Aber nicht nur die Eltern, auch die Kindertagesstätten selbst profitieren vom Projekt. «Für die teilnehmenden Kitas vergrössert sich der Markt, da ihr Angebot auch für Kundinnen und Kunden aus anderen Gemeinden interessant wird», sagt Andreas Bühler, Vizepräsident des Vereins Globi Kinderkrippen Schweiz. Der Verein betreibt mehrere Kindertagesstätten in der Ostschweiz, unter anderem in Oberbüren (SG). Mit der regionalen Finanzierungslösung könnten das Angebot und die Nachfrage von Betreuungsplätzen noch besser aufeinander abgestimmt werden. Bühler freut sich, dass mit dem regionalen Projekt das «Gärtlidenken» etwas aufgebrochen werden konnte und eine über die Gemeinde- und Kantonsgrenze hinweg funktionierende Lösung gefunden wurde. «In der Schweiz ist das ziemlich einzigartig und hat Pioniercharakter.» Er hofft, dass sich in den nächsten Monaten noch mehr Gemeinden aus der Region anschliessen werden. Denn die Nachfrage nach Kita-Plätzen werde weiter steigen, so Bühler.

«Für die teilnehmenden Kitas vergrössert sich der Markt, da ihr Angebot auch für Kundinnen und Kunden aus anderen Gemeinden interessant wird.»

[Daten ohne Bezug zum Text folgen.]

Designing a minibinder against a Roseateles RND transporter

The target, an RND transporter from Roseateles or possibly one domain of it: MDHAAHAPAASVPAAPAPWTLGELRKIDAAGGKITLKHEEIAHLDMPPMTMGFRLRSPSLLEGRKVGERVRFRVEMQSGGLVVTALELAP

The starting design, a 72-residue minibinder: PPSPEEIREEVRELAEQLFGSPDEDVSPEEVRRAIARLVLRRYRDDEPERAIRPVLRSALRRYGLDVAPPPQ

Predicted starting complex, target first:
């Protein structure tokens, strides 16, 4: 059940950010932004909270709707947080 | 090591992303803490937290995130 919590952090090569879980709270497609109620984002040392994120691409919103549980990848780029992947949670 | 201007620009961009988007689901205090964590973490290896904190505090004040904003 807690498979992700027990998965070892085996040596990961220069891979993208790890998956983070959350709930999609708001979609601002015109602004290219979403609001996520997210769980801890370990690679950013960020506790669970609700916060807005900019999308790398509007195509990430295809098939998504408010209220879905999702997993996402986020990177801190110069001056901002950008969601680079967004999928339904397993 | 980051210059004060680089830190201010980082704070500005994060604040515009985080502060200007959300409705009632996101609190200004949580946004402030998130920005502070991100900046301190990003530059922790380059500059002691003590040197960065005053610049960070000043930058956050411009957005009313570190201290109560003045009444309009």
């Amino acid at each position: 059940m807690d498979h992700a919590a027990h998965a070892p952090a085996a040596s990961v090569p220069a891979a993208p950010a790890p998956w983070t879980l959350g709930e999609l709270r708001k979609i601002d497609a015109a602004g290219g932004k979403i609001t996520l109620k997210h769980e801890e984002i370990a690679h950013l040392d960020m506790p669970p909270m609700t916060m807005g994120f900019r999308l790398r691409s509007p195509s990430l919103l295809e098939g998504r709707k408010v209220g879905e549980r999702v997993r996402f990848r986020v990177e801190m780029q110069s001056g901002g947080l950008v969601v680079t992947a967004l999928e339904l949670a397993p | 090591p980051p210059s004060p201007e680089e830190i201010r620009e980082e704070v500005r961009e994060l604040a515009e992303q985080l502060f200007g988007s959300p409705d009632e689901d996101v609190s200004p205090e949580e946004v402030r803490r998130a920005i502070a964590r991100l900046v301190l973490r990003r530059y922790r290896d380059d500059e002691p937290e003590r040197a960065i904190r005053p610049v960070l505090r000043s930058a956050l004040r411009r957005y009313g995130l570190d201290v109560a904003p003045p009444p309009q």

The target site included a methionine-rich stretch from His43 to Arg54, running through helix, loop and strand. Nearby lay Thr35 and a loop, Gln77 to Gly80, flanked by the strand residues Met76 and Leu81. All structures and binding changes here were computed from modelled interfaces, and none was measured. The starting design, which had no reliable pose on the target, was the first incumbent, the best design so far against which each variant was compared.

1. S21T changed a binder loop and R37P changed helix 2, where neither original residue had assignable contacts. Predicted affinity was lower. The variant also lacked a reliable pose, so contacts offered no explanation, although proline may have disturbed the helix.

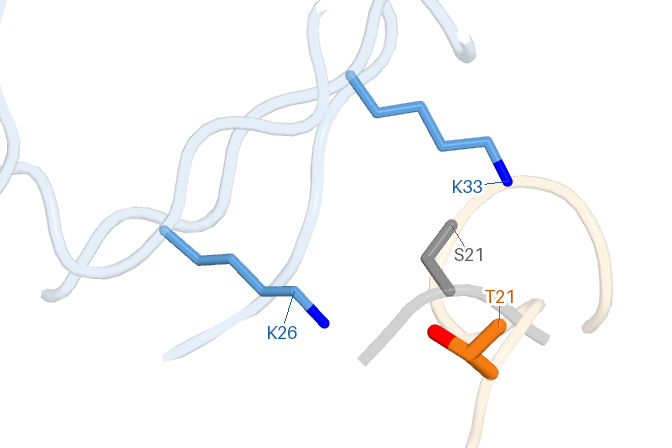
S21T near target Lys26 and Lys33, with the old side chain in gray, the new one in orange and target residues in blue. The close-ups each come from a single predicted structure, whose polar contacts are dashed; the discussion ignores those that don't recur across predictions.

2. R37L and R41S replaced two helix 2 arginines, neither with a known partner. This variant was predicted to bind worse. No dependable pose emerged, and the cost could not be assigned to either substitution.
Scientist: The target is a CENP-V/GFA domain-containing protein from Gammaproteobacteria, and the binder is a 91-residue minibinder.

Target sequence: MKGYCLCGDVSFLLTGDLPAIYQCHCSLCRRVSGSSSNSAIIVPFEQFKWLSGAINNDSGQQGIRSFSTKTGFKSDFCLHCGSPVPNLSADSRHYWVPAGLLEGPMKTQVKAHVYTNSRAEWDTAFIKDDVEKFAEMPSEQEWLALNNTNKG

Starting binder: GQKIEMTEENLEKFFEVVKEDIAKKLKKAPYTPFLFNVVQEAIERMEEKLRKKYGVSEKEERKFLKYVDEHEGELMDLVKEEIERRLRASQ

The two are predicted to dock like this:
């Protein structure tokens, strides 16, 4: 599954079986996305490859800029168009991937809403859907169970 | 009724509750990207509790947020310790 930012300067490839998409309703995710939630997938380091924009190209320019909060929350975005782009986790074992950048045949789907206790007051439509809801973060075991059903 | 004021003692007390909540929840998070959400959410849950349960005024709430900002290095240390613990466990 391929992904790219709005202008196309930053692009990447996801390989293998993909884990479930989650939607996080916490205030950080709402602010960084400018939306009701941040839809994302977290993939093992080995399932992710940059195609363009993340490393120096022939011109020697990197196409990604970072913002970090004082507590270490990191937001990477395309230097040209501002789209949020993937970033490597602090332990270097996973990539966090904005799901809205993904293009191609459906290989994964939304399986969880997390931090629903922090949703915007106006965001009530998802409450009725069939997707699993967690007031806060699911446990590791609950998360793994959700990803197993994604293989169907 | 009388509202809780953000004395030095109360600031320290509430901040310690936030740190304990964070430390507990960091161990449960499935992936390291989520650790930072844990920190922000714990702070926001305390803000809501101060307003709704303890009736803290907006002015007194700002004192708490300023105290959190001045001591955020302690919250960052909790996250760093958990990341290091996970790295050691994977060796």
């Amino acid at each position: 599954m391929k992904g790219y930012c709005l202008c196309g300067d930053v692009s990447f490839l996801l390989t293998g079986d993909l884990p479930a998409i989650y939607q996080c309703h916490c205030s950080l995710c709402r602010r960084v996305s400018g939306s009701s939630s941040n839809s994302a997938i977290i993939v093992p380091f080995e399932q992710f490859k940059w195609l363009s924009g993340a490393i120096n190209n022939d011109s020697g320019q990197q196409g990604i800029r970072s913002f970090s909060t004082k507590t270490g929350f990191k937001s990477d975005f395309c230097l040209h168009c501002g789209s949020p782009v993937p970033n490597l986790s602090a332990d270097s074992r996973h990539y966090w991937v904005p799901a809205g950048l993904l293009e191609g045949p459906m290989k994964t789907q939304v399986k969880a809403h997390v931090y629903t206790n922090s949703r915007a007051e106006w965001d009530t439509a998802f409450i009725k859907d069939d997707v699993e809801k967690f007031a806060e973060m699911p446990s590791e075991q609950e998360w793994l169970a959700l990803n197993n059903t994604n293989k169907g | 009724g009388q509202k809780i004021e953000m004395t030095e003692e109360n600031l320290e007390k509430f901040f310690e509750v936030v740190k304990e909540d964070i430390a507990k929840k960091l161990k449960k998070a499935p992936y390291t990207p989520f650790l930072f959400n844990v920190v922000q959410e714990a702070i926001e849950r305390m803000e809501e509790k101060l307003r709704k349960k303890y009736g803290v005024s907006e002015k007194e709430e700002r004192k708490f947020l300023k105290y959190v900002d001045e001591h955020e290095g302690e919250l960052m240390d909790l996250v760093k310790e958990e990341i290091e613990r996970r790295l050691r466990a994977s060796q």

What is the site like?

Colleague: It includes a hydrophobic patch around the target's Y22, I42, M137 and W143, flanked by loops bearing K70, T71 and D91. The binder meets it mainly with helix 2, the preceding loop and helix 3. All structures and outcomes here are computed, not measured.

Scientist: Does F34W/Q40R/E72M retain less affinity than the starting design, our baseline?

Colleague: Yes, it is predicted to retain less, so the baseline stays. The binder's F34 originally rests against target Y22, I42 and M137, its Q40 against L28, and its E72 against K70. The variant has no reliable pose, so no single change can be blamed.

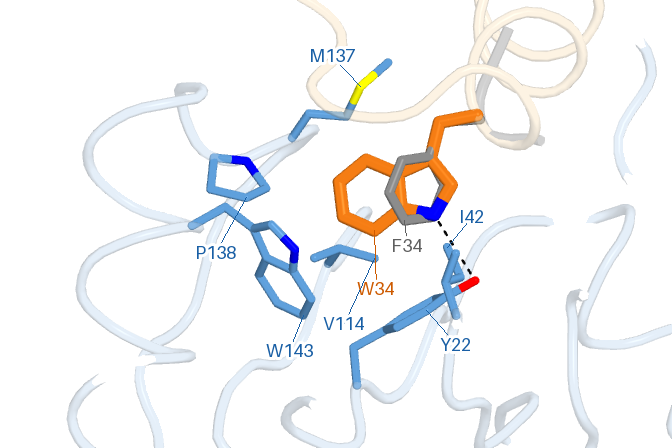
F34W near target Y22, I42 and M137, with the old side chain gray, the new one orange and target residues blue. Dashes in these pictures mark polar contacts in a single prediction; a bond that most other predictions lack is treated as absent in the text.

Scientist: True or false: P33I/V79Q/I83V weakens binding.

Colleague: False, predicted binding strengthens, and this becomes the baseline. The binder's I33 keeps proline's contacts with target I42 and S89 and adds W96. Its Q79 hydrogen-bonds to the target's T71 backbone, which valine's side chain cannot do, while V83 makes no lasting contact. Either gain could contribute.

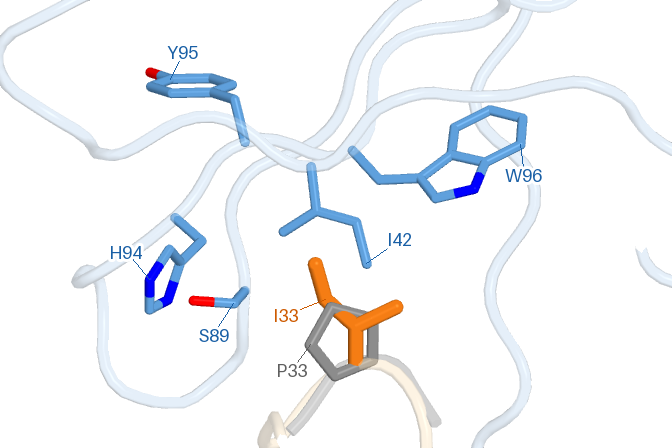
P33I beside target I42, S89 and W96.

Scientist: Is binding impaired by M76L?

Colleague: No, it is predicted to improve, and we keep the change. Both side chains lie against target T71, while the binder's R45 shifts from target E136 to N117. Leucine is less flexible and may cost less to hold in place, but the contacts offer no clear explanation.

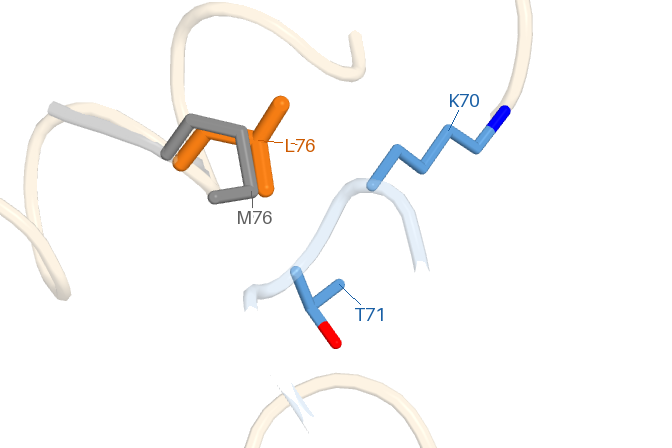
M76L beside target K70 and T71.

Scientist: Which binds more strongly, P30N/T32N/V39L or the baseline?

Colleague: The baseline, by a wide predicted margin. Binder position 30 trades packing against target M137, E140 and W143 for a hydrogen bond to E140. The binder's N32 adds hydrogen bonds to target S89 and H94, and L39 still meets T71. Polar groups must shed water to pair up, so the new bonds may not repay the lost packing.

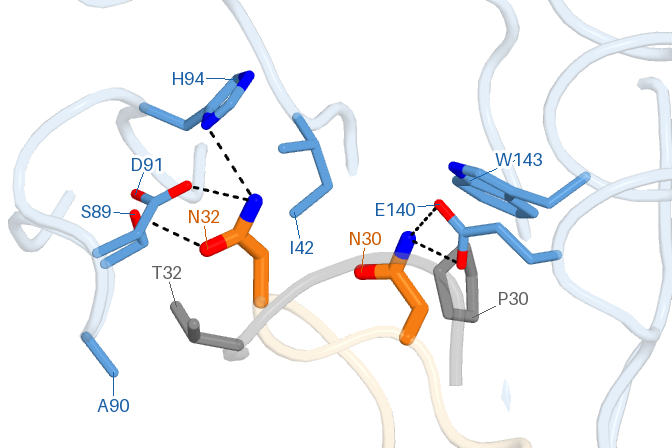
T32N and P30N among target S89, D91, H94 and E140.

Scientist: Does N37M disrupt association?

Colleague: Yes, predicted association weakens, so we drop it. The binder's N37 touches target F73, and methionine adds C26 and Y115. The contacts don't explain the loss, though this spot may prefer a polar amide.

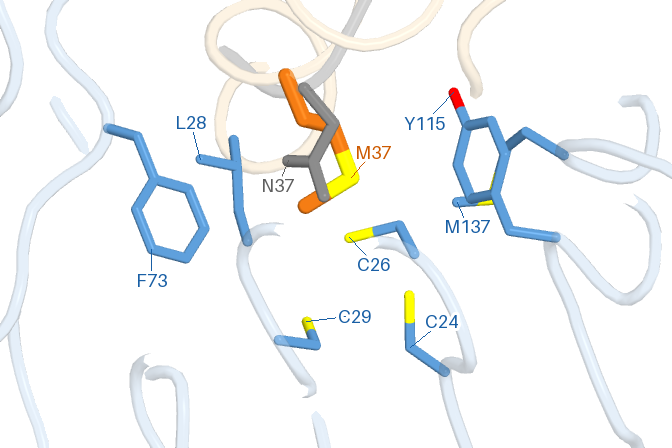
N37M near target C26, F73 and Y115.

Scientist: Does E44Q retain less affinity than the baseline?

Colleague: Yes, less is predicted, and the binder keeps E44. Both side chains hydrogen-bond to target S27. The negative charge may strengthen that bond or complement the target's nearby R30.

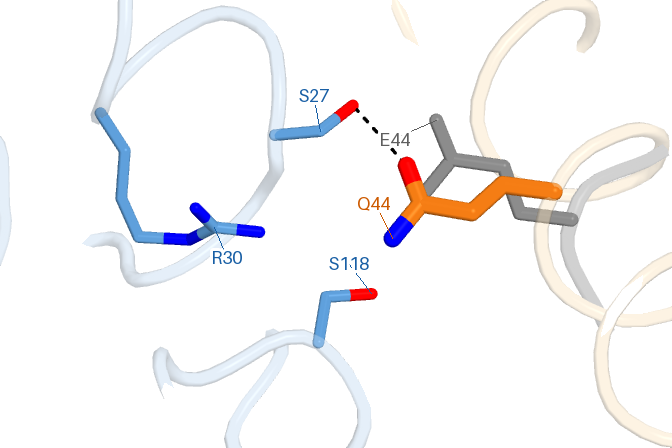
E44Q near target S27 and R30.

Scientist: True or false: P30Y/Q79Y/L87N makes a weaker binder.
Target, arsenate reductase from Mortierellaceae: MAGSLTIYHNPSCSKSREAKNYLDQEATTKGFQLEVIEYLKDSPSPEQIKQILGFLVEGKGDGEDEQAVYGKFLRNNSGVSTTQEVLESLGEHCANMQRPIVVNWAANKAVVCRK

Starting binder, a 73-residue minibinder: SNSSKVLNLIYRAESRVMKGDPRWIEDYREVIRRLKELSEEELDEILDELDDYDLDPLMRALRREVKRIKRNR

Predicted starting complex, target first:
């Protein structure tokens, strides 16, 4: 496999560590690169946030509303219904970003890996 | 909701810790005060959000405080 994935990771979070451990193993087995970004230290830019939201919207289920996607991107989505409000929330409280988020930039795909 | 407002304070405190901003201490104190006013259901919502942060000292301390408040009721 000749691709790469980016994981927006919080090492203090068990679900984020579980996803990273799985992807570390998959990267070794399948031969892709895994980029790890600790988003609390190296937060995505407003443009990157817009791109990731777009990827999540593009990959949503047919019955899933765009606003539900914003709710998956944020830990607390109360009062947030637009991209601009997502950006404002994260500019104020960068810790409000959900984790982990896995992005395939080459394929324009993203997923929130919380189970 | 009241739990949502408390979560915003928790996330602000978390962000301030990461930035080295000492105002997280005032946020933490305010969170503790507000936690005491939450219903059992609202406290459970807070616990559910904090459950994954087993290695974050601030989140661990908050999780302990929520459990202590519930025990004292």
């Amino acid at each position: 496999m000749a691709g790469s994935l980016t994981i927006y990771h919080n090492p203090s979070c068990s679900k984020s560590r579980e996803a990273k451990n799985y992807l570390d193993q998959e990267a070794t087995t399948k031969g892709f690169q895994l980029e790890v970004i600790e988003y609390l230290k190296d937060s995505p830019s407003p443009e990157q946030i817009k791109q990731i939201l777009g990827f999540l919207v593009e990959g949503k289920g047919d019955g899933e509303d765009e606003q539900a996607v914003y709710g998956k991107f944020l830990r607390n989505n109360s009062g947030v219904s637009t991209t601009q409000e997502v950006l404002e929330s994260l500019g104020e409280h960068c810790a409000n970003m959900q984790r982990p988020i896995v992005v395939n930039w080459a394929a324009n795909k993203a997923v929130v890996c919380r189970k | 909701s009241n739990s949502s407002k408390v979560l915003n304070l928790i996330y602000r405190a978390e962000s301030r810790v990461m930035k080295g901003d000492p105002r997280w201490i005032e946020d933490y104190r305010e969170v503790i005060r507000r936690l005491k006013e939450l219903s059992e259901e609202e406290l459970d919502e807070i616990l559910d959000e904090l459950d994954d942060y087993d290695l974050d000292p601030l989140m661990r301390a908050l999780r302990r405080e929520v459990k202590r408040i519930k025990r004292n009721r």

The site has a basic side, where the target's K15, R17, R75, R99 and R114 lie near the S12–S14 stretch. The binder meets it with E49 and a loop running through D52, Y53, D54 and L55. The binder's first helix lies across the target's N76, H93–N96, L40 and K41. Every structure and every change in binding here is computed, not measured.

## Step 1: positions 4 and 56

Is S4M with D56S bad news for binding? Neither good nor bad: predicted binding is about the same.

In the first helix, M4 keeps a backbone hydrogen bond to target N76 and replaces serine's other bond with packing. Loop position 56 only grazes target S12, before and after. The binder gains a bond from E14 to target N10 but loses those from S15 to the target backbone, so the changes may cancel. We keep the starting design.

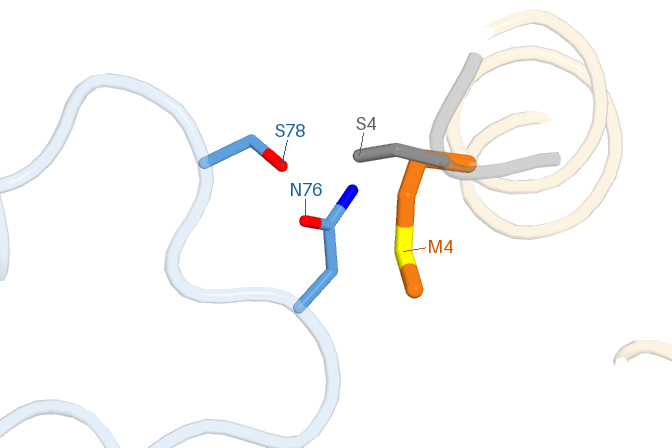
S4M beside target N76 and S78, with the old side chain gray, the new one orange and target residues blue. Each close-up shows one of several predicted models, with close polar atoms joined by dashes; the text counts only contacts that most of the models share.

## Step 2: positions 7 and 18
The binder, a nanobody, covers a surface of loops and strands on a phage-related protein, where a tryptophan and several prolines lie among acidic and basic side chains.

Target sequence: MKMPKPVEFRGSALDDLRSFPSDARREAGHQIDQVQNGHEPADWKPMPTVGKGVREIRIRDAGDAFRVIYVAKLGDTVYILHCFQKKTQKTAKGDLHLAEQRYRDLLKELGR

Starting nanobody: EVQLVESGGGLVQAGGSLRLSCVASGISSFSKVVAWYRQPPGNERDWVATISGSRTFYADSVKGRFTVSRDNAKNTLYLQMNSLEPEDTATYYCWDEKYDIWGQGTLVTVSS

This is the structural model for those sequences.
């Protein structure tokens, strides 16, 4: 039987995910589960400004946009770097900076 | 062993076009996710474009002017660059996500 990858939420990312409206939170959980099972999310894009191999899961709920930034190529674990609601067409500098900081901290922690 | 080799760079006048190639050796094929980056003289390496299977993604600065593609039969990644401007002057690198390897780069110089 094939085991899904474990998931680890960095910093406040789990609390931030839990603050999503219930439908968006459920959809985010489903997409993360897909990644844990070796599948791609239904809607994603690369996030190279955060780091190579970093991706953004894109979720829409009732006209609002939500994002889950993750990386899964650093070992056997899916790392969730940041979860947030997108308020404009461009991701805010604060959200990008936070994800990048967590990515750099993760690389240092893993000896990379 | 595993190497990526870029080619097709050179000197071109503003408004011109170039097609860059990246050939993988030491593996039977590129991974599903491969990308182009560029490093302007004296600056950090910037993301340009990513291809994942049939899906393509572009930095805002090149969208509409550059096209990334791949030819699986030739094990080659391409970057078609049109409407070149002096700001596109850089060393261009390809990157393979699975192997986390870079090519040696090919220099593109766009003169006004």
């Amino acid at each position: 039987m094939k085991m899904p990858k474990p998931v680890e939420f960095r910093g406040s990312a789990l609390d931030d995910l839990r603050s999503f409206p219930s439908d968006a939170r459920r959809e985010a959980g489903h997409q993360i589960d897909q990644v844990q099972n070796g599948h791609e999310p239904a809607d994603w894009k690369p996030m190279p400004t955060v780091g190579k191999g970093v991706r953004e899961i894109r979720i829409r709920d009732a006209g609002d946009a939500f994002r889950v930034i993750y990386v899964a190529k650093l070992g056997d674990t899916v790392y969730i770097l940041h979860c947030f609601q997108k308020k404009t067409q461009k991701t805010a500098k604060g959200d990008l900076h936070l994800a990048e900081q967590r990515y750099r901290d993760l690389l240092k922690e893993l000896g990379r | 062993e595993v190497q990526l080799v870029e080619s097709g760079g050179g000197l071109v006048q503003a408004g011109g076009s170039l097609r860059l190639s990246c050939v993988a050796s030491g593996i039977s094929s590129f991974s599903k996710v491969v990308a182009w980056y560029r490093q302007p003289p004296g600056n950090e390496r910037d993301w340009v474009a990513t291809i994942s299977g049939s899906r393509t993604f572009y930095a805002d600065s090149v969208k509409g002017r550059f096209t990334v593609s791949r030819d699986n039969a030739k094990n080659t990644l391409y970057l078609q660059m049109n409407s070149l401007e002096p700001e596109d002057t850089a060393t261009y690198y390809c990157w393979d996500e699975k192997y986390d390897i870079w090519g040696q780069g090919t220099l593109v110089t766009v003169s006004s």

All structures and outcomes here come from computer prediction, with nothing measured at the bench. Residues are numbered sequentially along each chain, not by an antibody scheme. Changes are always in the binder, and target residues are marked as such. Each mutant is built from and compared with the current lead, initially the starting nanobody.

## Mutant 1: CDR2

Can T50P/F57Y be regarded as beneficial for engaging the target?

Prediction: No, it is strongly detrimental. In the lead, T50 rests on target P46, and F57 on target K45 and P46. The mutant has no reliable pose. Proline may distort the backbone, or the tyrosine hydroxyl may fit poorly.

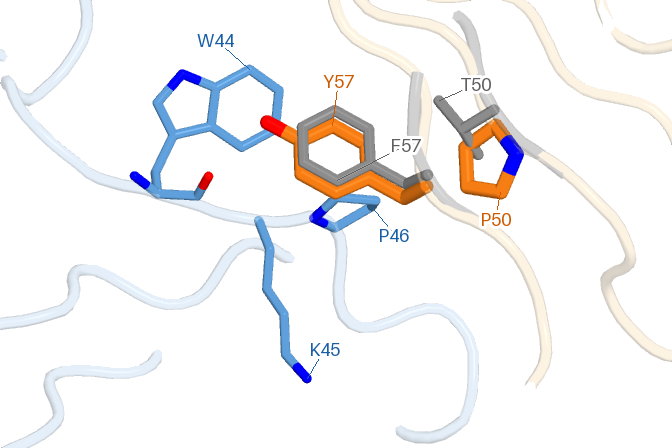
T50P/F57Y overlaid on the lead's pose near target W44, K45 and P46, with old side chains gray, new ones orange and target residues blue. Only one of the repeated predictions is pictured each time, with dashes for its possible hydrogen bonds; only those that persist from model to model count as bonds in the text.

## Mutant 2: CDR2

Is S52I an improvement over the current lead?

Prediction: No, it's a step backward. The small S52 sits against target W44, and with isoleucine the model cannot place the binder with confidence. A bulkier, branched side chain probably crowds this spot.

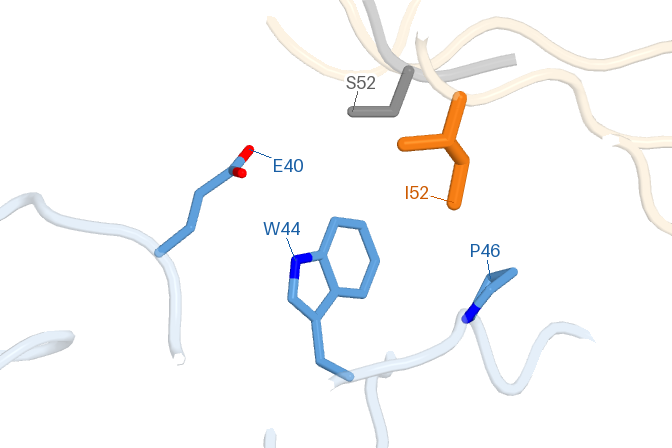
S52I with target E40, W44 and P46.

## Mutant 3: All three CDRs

Andreas Bühler, Vizepräsident des Vereins Globi Kinderkrippen Schweiz

Vom regionalen Kita-Modell dürfte auch die Wirtschaft profitieren, denn der Fachkräftemangel wird in den nächsten Jahren weiter zunehmen. Gemäss einer HSG-Studie werden bis 2035 auf dem Ostschweizer Arbeitsmarkt 60 000 Personen fehlen. Es brauche deshalb Massnahmen, um das Potenzial an Arbeitskräften besser zu nutzen, ist WPO-Geschäftsführer Robert Stadler überzeugt. Das regionale Kita-Modell ist eine davon. «Eine gute und flexible Fremdbetreuung hilft, Familie und Beruf besser vereinbaren zu können, und macht unsere Region als Arbeits- und Lebensort attraktiver», sagt Stadler.

Das Wirtschaftsportal Ost

Das Wirtschaftsportal Ost ist eine Plattform, um die Wirtschaft und Politik in der Arbeits- und Lebensregion Wil besser zu vernetzen. Der Verein zählt über 350 Mitglieder; 23 Gemeinden aus den Kantonen St. Gallen und Thurgau sowie mehr als 330 Unternehmen. Er organisiert nicht nur Anlässe zur Vernetzung innerhalb der Region, sondern lanciert auch Projekte zur Stärkung der wirtschaftlichen Rahmenbedingungen.